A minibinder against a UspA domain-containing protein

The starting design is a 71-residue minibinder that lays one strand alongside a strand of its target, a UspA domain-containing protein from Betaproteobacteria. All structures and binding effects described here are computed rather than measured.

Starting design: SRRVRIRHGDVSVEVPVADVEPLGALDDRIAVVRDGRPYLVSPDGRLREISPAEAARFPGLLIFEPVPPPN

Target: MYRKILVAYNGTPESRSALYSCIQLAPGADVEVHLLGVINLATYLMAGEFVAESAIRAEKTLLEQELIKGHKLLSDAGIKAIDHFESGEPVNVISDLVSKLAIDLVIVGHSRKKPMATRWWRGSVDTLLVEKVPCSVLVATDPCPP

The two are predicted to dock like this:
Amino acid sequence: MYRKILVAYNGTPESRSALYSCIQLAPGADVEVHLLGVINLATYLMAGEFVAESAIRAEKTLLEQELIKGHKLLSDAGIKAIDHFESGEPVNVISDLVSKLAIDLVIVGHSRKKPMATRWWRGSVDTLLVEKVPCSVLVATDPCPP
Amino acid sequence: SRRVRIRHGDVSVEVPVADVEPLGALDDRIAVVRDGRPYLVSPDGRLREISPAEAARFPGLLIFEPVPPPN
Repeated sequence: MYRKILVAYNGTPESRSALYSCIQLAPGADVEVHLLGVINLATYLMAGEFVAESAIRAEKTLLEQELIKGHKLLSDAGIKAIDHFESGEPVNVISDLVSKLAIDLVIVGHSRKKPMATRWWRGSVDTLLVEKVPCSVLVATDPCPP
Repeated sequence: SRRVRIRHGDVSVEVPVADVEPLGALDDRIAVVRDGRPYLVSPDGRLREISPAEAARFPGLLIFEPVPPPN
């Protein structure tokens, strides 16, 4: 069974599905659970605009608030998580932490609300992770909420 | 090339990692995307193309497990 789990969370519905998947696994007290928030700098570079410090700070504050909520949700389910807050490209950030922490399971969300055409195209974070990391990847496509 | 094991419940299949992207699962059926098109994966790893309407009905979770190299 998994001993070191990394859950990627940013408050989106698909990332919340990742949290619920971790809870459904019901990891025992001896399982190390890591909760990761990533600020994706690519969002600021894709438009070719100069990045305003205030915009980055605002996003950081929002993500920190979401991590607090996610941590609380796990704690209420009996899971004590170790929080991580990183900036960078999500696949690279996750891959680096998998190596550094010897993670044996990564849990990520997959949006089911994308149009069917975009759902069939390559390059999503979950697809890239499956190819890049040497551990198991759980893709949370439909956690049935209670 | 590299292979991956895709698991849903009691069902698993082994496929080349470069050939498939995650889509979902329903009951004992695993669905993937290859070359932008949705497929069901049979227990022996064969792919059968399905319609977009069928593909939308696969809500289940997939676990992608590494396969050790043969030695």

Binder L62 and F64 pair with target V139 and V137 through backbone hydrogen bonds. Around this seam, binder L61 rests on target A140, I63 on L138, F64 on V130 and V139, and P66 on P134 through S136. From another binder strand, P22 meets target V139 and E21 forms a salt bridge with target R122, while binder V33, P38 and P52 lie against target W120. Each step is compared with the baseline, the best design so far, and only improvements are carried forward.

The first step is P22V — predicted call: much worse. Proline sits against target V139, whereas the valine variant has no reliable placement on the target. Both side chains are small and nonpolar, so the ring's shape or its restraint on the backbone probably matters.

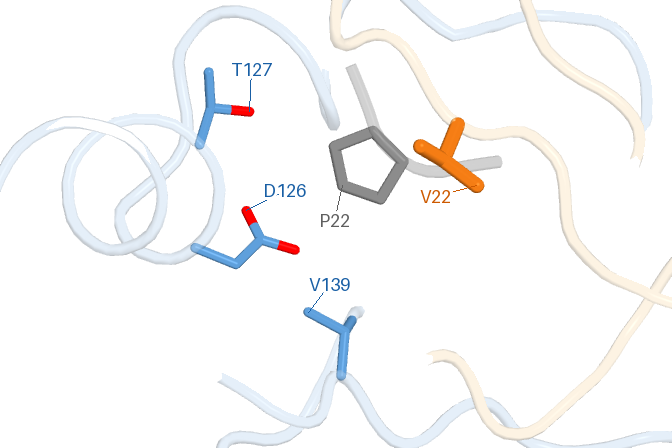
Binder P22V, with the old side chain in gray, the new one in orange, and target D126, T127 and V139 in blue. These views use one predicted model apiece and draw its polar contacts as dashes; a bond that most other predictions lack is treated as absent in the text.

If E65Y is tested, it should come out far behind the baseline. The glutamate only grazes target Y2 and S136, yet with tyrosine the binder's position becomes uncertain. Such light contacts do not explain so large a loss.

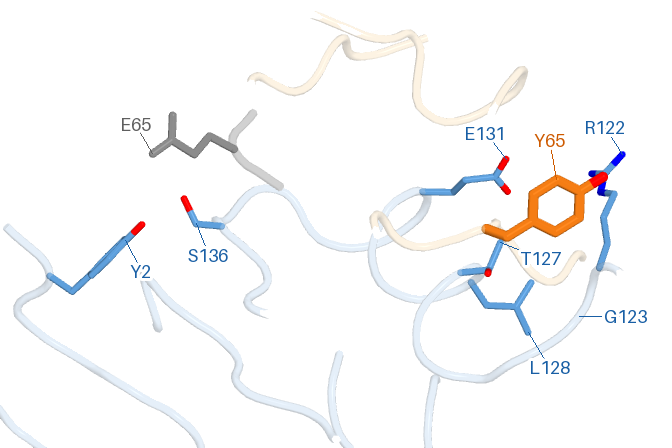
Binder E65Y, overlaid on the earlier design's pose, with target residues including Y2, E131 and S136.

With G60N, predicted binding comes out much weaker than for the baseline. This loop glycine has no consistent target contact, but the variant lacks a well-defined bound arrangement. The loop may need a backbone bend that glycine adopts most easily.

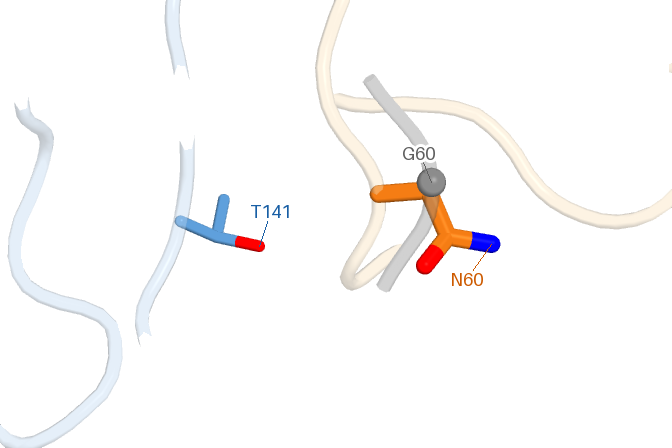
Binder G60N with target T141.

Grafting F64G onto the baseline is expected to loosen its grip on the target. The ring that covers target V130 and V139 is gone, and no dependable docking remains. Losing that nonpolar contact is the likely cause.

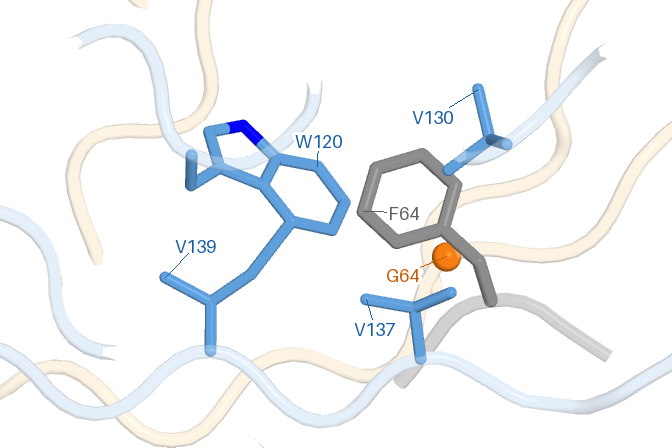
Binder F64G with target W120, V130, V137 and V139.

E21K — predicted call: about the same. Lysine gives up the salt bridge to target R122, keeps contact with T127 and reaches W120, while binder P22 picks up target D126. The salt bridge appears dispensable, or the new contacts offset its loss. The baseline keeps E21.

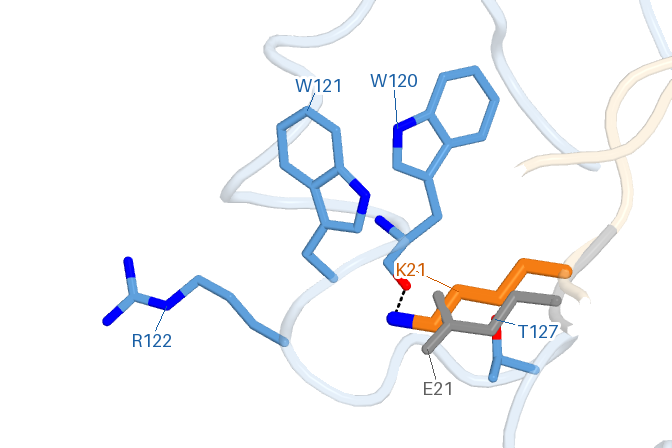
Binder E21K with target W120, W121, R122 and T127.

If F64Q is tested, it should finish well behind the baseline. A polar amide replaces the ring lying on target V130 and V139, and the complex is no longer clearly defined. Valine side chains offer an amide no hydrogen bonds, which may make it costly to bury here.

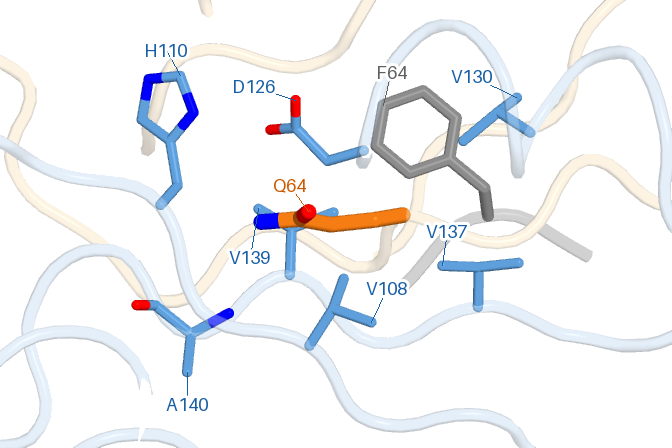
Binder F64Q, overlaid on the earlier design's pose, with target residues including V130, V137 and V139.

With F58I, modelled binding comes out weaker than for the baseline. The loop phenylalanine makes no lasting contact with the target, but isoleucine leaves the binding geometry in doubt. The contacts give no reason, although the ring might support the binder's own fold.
####################
→ **ACTIVITY**
The complete listing must be transcribed verbatim, and all pictures are to be omitted.

→ **EXPECTED ANSWER**
A minibinder against a UspA domain-containing protein

The starting design is a 71-residue minibinder that lays one strand alongside a strand of its target, a UspA domain-containing protein from Betaproteobacteria. All structures and binding effects described here are computed rather than measured.

Starting design: SRRVRIRHGDVSVEVPVADVEPLGALDDRIAVVRDGRPYLVSPDGRLREISPAEAARFPGLLIFEPVPPPN

Target: MYRKILVAYNGTPESRSALYSCIQLAPGADVEVHLLGVINLATYLMAGEFVAESAIRAEKTLLEQELIKGHKLLSDAGIKAIDHFESGEPVNVISDLVSKLAIDLVIVGHSRKKPMATRWWRGSVDTLLVEKVPCSVLVATDPCPP

The two are predicted to dock like this:
Amino acid sequence: MYRKILVAYNGTPESRSALYSCIQLAPGADVEVHLLGVINLATYLMAGEFVAESAIRAEKTLLEQELIKGHKLLSDAGIKAIDHFESGEPVNVISDLVSKLAIDLVIVGHSRKKPMATRWWRGSVDTLLVEKVPCSVLVATDPCPP
Amino acid sequence: SRRVRIRHGDVSVEVPVADVEPLGALDDRIAVVRDGRPYLVSPDGRLREISPAEAARFPGLLIFEPVPPPN
Repeated sequence: MYRKILVAYNGTPESRSALYSCIQLAPGADVEVHLLGVINLATYLMAGEFVAESAIRAEKTLLEQELIKGHKLLSDAGIKAIDHFESGEPVNVISDLVSKLAIDLVIVGHSRKKPMATRWWRGSVDTLLVEKVPCSVLVATDPCPP
Repeated sequence: SRRVRIRHGDVSVEVPVADVEPLGALDDRIAVVRDGRPYLVSPDGRLREISPAEAARFPGLLIFEPVPPPN
């Protein structure tokens, strides 16, 4: 069974599905659970605009608030998580932490609300992770909420 | 090339990692995307193309497990 789990969370519905998947696994007290928030700098570079410090700070504050909520949700389910807050490209950030922490399971969300055409195209974070990391990847496509 | 094991419940299949992207699962059926098109994966790893309407009905979770190299 998994001993070191990394859950990627940013408050989106698909990332919340990742949290619920971790809870459904019901990891025992001896399982190390890591909760990761990533600020994706690519969002600021894709438009070719100069990045305003205030915009980055605002996003950081929002993500920190979401991590607090996610941590609380796990704690209420009996899971004590170790929080991580990183900036960078999500696949690279996750891959680096998998190596550094010897993670044996990564849990990520997959949006089911994308149009069917975009759902069939390559390059999503979950697809890239499956190819890049040497551990198991759980893709949370439909956690049935209670 | 590299292979991956895709698991849903009691069902698993082994496929080349470069050939498939995650889509979902329903009951004992695993669905993937290859070359932008949705497929069901049979227990022996064969792919059968399905319609977009069928593909939308696969809500289940997939676990992608590494396969050790043969030695």

Binder L62 and F64 pair with target V139 and V137 through backbone hydrogen bonds. Around this seam, binder L61 rests on target A140, I63 on L138, F64 on V130 and V139, and P66 on P134 through S136. From another binder strand, P22 meets target V139 and E21 forms a salt bridge with target R122, while binder V33, P38 and P52 lie against target W120. Each step is compared with the baseline, the best design so far, and only improvements are carried forward.

The first step is P22V — predicted call: much worse. Proline sits against target V139, whereas the valine variant has no reliable placement on the target. Both side chains are small and nonpolar, so the ring's shape or its restraint on the backbone probably matters.

Binder P22V, with the old side chain in gray, the new one in orange, and target D126, T127 and V139 in blue. These views use one predicted model apiece and draw its polar contacts as dashes; a bond that most other predictions lack is treated as absent in the text.

If E65Y is tested, it should come out far behind the baseline. The glutamate only grazes target Y2 and S136, yet with tyrosine the binder's position becomes uncertain. Such light contacts do not explain so large a loss.

Binder E65Y, overlaid on the earlier design's pose, with target residues including Y2, E131 and S136.

With G60N, predicted binding comes out much weaker than for the baseline. This loop glycine has no consistent target contact, but the variant lacks a well-defined bound arrangement. The loop may need a backbone bend that glycine adopts most easily.

Binder G60N with target T141.

Grafting F64G onto the baseline is expected to loosen its grip on the target. The ring that covers target V130 and V139 is gone, and no dependable docking remains. Losing that nonpolar contact is the likely cause.

Binder F64G with target W120, V130, V137 and V139.

E21K — predicted call: about the same. Lysine gives up the salt bridge to target R122, keeps contact with T127 and reaches W120, while binder P22 picks up target D126. The salt bridge appears dispensable, or the new contacts offset its loss. The baseline keeps E21.

Binder E21K with target W120, W121, R122 and T127.

If F64Q is tested, it should finish well behind the baseline. A polar amide replaces the ring lying on target V130 and V139, and the complex is no longer clearly defined. Valine side chains offer an amide no hydrogen bonds, which may make it costly to bury here.

Binder F64Q, overlaid on the earlier design's pose, with target residues including V130, V137 and V139.

With F58I, modelled binding comes out weaker than for the baseline. The loop phenylalanine makes no lasting contact with the target, but isoleucine leaves the binding geometry in doubt. The contacts give no reason, although the ring might support the binder's own fold.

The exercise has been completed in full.